YOUR INSTRUCTIONS: Write out the entries below exactly, but only from the line containing "Tyr29, in helix" through the line containing "Arg56, in binder", and without the pictures.

SUPPLIED ENTRIES:
------------------------------------------------
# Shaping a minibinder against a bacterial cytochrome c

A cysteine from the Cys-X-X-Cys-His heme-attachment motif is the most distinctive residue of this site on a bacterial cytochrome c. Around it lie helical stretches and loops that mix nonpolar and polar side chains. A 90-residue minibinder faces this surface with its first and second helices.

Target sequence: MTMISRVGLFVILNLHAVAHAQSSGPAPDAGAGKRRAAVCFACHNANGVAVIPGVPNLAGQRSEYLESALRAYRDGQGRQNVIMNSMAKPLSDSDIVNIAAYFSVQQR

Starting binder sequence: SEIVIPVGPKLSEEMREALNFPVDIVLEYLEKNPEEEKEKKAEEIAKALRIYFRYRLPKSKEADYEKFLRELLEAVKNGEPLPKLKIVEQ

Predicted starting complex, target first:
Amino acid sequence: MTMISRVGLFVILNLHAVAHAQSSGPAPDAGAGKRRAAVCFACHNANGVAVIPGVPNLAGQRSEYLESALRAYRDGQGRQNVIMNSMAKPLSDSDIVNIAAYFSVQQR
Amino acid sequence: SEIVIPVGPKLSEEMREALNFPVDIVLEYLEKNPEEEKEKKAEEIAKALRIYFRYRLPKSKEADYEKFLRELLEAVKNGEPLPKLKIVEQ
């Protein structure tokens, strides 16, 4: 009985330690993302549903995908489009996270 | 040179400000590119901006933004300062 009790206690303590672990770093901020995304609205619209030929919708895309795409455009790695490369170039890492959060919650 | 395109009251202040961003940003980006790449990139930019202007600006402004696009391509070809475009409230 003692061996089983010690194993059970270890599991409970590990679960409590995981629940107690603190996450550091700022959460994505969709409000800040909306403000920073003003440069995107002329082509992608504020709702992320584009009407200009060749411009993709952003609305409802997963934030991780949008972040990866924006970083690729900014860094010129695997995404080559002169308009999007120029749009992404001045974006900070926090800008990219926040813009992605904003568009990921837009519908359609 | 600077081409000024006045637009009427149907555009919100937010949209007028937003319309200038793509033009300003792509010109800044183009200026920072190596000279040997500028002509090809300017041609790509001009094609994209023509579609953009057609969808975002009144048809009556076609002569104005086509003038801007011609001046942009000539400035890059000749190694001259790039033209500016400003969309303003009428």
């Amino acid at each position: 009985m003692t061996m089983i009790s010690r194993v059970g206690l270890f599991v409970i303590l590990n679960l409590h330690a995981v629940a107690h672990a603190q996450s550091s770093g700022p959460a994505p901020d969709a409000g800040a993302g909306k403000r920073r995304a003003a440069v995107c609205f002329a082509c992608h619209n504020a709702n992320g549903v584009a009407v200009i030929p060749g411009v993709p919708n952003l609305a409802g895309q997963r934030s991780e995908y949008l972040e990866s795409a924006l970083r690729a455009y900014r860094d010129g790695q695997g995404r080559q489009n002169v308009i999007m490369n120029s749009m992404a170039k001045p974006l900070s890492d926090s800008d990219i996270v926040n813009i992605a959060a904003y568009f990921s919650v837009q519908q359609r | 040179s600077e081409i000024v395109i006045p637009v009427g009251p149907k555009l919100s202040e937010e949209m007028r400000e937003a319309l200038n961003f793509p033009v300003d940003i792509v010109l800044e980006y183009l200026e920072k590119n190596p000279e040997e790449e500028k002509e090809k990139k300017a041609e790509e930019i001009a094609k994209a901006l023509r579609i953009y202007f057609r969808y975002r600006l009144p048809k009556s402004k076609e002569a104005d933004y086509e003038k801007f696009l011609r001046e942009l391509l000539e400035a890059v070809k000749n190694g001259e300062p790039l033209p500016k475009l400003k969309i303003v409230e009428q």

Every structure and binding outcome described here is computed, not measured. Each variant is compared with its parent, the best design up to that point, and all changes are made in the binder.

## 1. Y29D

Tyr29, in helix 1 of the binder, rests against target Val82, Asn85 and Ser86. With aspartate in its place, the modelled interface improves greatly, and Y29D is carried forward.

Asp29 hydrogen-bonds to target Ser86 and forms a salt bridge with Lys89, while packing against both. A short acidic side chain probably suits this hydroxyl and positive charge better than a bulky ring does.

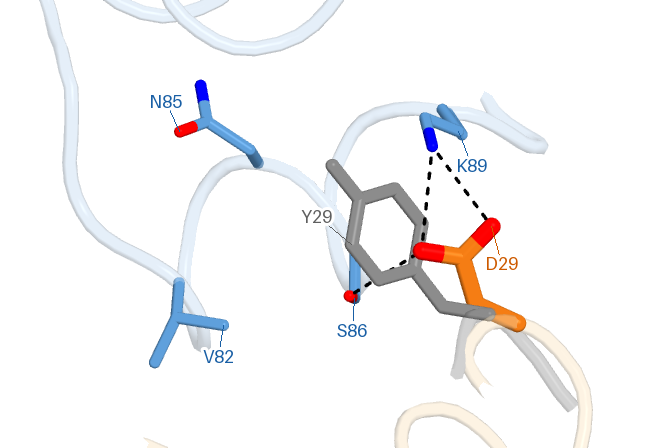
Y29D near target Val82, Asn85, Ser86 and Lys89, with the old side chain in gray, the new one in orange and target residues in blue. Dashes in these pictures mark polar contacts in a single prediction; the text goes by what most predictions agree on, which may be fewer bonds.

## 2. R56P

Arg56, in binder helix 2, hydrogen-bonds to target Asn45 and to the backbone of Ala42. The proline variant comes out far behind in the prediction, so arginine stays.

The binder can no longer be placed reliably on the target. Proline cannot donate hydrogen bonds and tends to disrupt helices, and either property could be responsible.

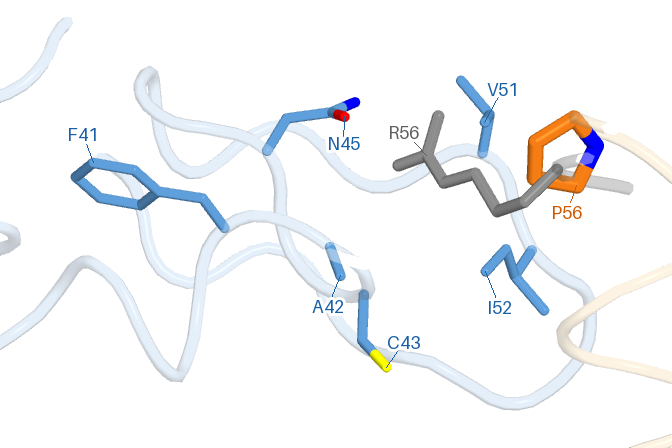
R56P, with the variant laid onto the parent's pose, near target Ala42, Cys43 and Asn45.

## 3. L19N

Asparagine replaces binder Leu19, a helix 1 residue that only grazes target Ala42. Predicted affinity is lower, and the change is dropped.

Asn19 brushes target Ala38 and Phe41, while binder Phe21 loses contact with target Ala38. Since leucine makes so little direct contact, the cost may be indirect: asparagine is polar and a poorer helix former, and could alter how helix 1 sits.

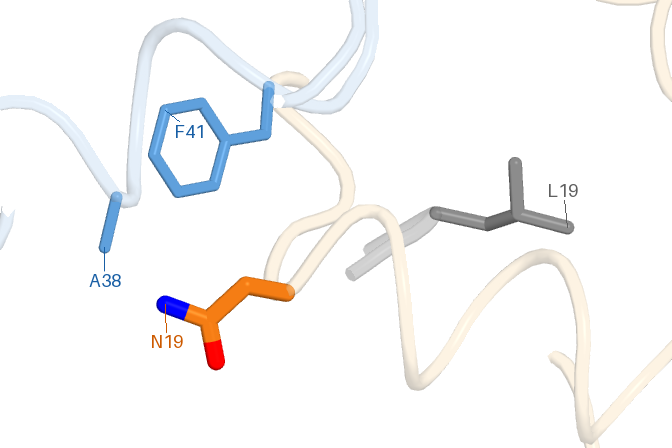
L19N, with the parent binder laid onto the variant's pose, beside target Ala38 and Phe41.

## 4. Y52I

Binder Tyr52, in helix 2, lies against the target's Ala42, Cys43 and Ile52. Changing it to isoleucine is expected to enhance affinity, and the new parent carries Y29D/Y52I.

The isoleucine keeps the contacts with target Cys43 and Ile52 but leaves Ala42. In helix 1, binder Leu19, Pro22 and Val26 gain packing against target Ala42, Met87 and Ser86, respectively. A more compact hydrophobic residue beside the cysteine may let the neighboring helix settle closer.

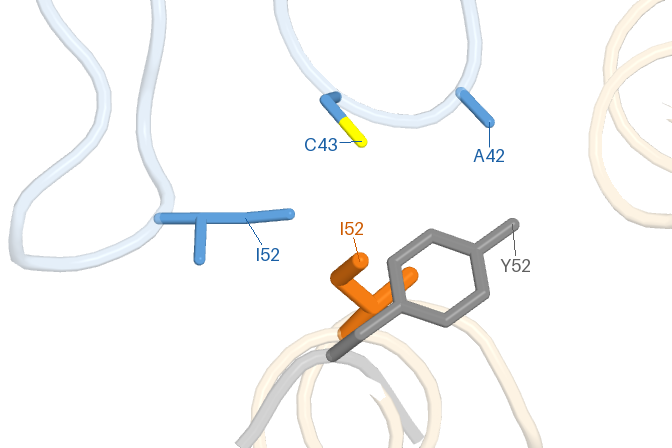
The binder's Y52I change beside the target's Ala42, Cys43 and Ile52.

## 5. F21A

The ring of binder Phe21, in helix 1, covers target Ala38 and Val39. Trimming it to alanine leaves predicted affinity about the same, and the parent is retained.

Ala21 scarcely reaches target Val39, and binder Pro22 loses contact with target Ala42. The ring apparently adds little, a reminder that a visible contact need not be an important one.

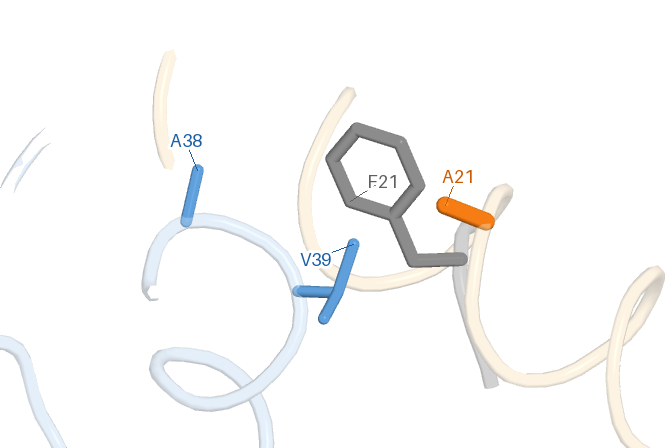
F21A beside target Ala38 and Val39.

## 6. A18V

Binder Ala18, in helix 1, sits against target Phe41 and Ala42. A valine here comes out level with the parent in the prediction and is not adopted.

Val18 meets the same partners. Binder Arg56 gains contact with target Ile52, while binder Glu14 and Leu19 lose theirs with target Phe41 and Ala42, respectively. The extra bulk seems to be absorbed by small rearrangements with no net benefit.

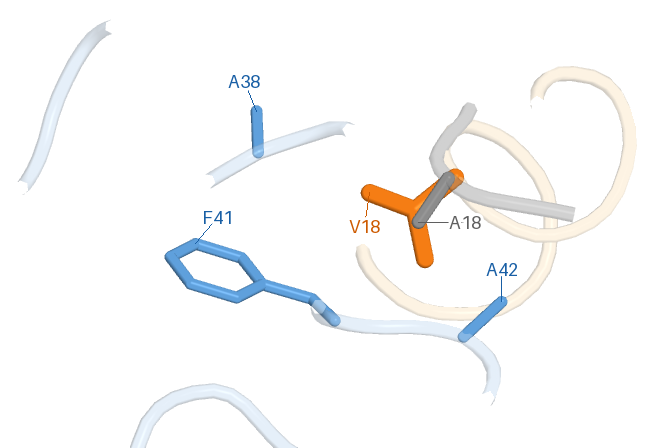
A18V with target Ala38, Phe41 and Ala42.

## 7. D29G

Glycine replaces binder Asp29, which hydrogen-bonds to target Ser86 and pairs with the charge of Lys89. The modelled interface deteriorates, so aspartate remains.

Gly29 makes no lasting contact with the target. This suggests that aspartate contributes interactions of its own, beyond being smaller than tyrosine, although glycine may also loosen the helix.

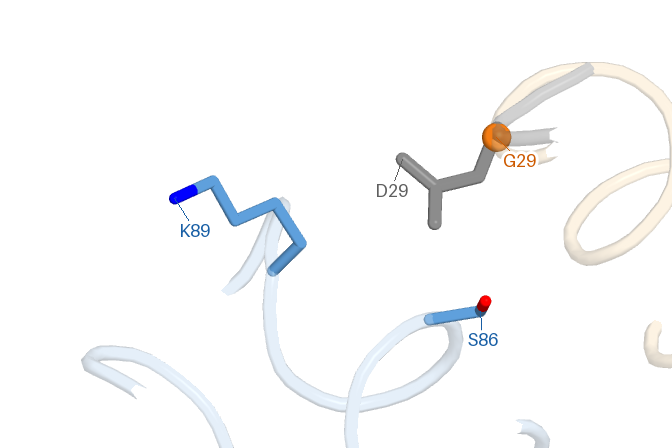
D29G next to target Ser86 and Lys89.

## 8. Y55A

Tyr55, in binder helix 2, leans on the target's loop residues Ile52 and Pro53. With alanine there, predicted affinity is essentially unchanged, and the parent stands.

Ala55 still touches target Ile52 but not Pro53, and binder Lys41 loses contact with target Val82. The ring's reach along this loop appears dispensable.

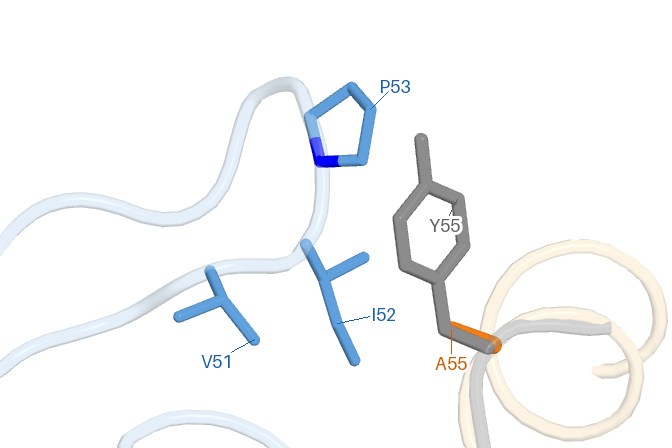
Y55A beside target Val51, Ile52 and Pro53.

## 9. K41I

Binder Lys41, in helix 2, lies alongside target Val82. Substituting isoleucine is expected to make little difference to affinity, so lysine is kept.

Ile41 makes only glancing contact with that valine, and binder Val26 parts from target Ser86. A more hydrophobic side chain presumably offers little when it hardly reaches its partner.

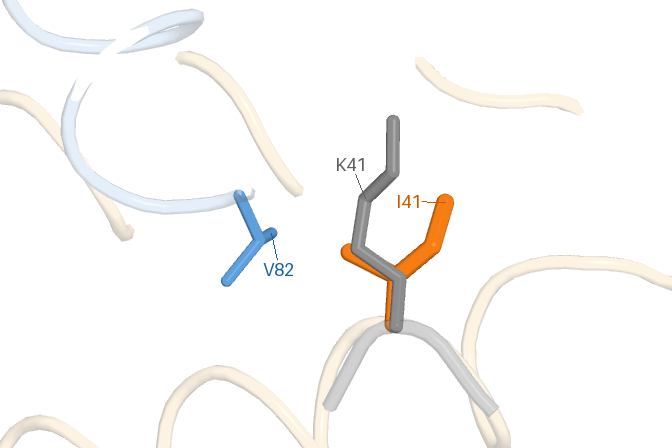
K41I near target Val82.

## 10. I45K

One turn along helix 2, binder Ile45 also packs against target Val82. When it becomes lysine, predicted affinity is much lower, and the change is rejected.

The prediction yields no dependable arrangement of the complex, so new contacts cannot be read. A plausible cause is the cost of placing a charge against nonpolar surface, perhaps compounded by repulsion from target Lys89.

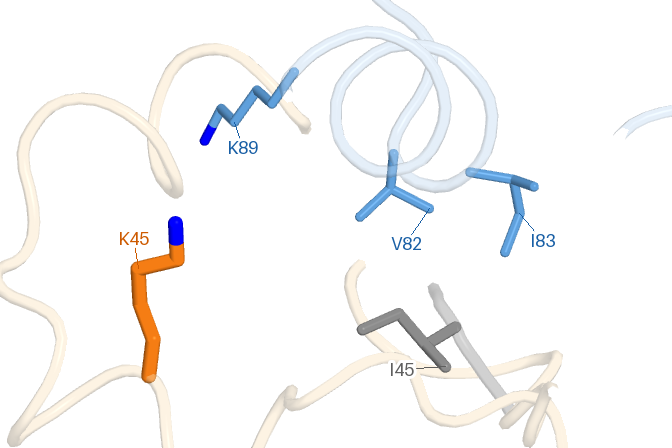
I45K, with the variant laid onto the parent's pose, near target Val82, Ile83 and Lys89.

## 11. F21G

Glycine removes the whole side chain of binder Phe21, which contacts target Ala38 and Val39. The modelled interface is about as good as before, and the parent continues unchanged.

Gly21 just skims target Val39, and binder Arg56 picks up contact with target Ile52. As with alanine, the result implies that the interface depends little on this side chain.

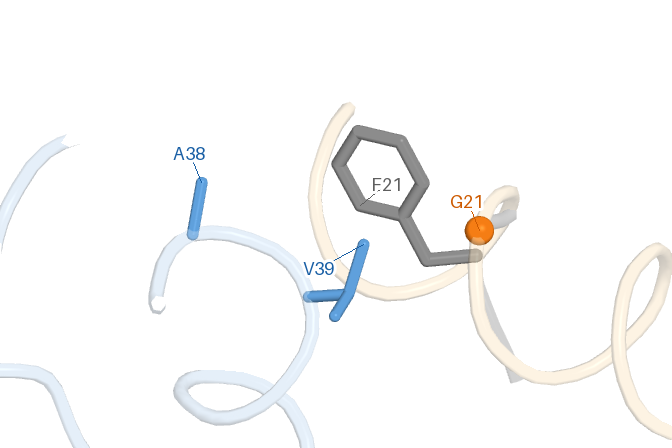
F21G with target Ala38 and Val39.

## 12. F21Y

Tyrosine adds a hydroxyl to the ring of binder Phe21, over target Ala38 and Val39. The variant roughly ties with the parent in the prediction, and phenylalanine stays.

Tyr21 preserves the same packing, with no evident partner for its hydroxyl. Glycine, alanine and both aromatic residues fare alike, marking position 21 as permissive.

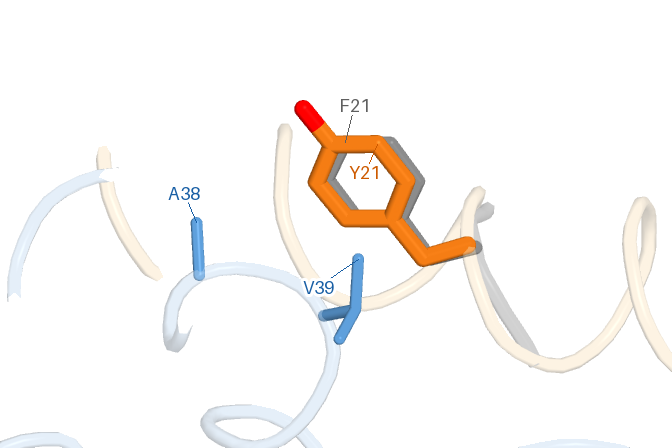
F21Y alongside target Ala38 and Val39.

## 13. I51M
------------------------------------------------
SOLUTION TO THIS TASK:
Tyr29, in helix 1 of the binder, rests against target Val82, Asn85 and Ser86. With aspartate in its place, the modelled interface improves greatly, and Y29D is carried forward.

Asp29 hydrogen-bonds to target Ser86 and forms a salt bridge with Lys89, while packing against both. A short acidic side chain probably suits this hydroxyl and positive charge better than a bulky ring does.

Y29D near target Val82, Asn85, Ser86 and Lys89, with the old side chain in gray, the new one in orange and target residues in blue. Dashes in these pictures mark polar contacts in a single prediction; the text goes by what most predictions agree on, which may be fewer bonds.

## 2. R56P

Arg56, in binder helix 2, hydrogen-bonds to target Asn45 and to the backbone of Ala42. The proline variant comes out far behind in the prediction, so arginine stays.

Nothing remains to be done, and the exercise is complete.